The oil level is still right under or on that first hole after I put in 2 quarts. I don't understand.


When I first pull the dipstick after the car has been on I can see the oil. It's brown. As soon as I wipe it and dip again I don't really see any on there. It's low...still but why hasn't it grenades if it was that low?
Keep adding... wait 10 mins... and check until you see oil on the stick. DON'T START IT UNTIL YOU DO!

Did you check the oil before you drove it off the Dealer's lot? I don't trust ANYBODY to do their job these days! (My 4.6 3V was a half qt low - which is still OK)

I'd be crawling underneath to see if the oil plug is leaking/loose, the filter is leaking, if there's any leakage showing underneath the engine and body. And of course on the ground - where you park it.

To keep driving without oil on the stick is ruining your engine - and that's a maintenance issue which means WARRANTY VOID!

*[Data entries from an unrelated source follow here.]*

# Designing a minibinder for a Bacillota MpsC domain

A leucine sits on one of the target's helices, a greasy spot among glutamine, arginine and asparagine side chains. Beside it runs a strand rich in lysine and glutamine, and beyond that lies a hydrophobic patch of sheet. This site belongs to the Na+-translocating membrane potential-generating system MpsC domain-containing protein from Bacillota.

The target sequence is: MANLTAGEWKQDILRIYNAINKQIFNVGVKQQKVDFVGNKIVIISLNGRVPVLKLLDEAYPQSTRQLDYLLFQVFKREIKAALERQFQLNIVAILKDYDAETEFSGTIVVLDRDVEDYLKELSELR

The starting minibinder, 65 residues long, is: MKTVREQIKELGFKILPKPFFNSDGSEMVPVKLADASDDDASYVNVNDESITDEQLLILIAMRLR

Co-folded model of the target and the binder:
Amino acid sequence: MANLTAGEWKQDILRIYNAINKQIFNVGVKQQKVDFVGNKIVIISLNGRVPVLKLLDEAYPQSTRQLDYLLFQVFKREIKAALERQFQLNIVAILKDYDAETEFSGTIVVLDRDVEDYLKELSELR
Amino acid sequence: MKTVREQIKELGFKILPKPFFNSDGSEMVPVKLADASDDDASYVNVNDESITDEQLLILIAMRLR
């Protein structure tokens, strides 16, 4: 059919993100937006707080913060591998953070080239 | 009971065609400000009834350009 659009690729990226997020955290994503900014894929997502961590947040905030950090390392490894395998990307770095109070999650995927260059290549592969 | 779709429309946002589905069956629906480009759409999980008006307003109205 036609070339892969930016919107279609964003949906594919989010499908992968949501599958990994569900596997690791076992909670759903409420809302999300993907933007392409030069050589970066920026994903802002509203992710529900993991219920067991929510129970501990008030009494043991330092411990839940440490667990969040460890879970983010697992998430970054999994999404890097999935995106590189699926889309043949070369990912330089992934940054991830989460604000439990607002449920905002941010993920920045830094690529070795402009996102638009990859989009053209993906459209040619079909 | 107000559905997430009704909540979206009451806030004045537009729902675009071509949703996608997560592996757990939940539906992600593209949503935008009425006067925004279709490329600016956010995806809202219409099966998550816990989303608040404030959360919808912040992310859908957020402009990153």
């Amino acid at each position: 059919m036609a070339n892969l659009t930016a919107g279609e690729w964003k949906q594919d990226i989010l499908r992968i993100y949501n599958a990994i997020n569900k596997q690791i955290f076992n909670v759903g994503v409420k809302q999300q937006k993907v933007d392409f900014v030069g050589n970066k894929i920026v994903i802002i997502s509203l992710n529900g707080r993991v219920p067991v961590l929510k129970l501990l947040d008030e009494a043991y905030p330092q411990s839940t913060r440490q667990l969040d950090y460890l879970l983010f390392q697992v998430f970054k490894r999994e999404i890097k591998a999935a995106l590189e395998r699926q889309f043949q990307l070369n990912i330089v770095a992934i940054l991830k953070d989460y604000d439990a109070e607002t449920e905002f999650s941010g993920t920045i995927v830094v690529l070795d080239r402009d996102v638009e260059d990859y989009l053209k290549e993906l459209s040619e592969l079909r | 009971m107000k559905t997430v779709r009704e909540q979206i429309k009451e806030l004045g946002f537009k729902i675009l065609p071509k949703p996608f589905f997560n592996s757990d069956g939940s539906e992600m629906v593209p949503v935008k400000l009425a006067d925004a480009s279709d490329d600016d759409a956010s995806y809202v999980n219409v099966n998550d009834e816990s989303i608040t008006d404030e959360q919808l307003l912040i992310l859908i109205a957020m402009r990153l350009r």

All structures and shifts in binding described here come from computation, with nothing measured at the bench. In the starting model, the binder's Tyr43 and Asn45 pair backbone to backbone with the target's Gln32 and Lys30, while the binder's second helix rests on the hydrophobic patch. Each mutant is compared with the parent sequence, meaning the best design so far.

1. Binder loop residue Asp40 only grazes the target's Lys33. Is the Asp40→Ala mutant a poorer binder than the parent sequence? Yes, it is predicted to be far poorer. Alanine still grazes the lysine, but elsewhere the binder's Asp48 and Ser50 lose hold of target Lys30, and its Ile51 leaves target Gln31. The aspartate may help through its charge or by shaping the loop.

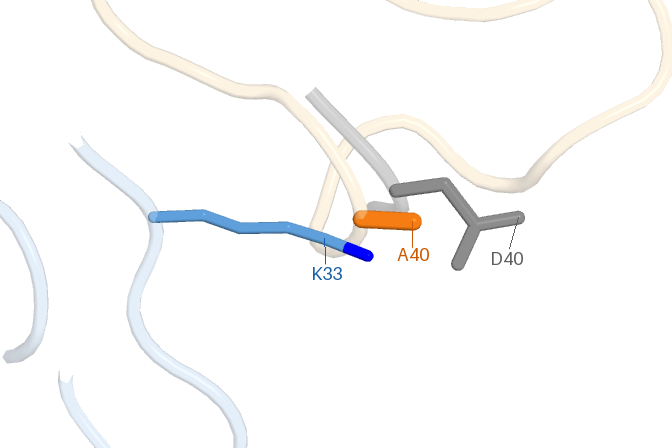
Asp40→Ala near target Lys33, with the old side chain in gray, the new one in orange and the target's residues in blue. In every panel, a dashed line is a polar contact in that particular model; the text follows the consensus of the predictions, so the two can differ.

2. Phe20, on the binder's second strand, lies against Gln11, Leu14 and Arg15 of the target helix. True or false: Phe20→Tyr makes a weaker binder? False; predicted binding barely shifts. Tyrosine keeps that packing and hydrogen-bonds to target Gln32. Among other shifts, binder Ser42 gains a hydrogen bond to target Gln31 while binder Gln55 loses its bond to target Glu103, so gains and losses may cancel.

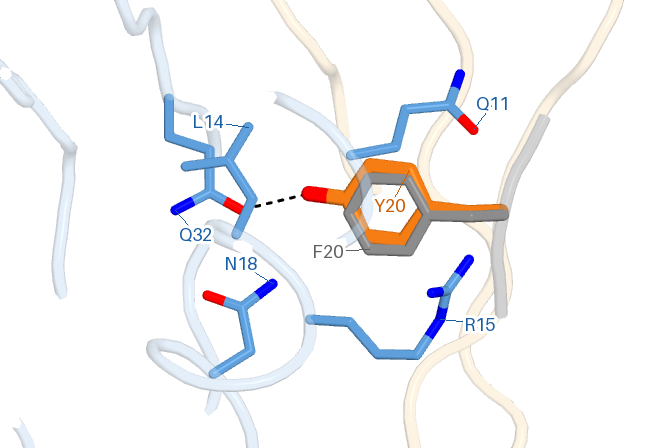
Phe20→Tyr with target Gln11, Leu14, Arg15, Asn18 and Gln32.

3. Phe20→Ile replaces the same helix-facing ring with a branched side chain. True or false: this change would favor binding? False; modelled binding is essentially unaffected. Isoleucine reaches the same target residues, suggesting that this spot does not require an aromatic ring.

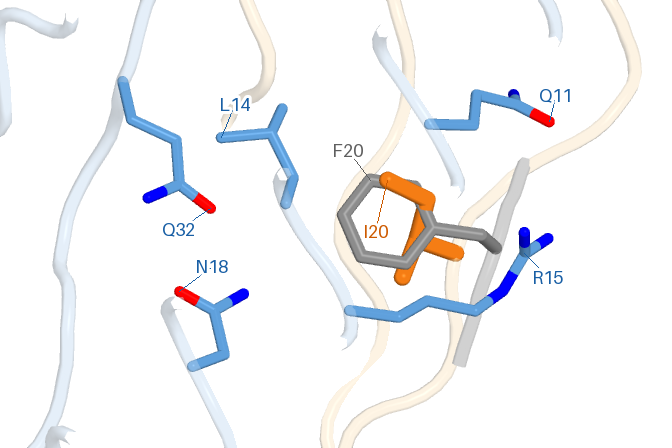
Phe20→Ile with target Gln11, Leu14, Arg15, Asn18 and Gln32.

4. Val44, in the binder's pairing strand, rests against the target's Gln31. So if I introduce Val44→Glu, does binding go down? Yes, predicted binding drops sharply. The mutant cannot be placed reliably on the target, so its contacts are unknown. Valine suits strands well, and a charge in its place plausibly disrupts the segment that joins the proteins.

The "odd noise" may have been hydraulic lifter/finger follower rattle (lifters in a push rod) if you have truly been low on oil (usually more that 2 qts). There's not enough oil to provide lubricant from the pan through the oil circuit to the cam towers for the cams, the lifters & finger followers, that actuate the valves.

Last edited by cdynaco; 5/30/11 at 09:49 PM.